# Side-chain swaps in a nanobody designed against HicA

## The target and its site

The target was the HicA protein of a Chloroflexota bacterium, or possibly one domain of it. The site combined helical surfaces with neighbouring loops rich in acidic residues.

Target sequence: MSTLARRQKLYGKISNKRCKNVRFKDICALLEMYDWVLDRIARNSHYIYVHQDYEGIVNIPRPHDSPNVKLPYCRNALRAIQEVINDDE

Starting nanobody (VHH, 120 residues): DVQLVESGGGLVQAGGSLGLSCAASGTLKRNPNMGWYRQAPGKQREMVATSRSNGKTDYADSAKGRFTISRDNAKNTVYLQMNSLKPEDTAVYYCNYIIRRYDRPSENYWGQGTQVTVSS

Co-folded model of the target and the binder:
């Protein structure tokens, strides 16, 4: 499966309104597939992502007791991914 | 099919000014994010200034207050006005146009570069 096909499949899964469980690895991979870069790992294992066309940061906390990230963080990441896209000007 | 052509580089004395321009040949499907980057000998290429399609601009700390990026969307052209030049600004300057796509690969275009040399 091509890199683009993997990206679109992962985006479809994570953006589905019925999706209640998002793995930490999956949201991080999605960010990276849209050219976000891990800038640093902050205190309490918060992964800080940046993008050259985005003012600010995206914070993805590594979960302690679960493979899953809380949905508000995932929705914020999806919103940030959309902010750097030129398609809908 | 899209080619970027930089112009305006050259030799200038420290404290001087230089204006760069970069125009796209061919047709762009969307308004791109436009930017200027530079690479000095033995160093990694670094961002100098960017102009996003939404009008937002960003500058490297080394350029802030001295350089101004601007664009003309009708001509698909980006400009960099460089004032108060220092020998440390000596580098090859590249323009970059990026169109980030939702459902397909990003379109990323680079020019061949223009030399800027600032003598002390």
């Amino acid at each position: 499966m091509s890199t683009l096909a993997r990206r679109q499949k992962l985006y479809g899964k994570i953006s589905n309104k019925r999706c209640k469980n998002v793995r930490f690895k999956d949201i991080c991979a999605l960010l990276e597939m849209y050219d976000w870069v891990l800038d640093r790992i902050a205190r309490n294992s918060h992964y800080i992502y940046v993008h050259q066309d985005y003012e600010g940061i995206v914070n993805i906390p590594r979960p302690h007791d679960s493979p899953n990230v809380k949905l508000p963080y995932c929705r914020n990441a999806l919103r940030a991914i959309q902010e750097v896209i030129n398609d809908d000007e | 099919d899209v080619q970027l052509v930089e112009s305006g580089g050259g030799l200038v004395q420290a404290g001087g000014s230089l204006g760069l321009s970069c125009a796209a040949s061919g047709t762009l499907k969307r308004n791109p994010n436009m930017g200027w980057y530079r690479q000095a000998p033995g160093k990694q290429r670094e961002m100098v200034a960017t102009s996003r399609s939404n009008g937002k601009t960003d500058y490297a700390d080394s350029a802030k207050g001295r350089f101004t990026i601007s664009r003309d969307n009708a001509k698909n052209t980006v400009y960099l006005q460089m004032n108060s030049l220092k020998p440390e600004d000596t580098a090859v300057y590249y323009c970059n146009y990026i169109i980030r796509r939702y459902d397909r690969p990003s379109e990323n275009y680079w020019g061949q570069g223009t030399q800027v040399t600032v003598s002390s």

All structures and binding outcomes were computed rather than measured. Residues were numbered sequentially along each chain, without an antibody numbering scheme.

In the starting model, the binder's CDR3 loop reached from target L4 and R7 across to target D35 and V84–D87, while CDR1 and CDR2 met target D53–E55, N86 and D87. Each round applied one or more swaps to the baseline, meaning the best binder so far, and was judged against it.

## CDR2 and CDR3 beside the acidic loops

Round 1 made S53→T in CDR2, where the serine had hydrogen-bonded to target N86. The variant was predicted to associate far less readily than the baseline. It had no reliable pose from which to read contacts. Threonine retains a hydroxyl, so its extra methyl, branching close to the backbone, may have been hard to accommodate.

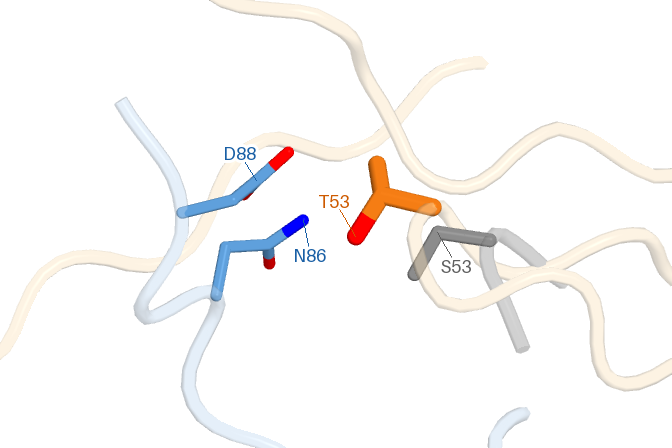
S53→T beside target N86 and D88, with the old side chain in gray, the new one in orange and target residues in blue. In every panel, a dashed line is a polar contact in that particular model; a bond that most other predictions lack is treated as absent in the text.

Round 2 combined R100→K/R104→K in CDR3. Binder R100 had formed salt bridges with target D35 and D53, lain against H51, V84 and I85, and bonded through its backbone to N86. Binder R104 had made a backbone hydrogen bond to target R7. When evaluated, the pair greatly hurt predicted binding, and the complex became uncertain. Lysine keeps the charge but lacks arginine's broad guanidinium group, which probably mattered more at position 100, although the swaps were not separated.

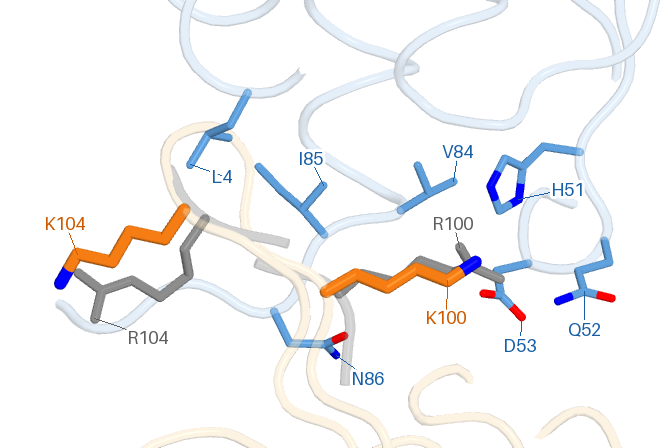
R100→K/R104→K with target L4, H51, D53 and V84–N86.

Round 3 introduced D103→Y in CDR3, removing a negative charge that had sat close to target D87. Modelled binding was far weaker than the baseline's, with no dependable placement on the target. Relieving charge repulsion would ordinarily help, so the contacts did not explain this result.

----

§ Task directions
Report only how many lines of the listing hold the word "acidic".

§ Your response
2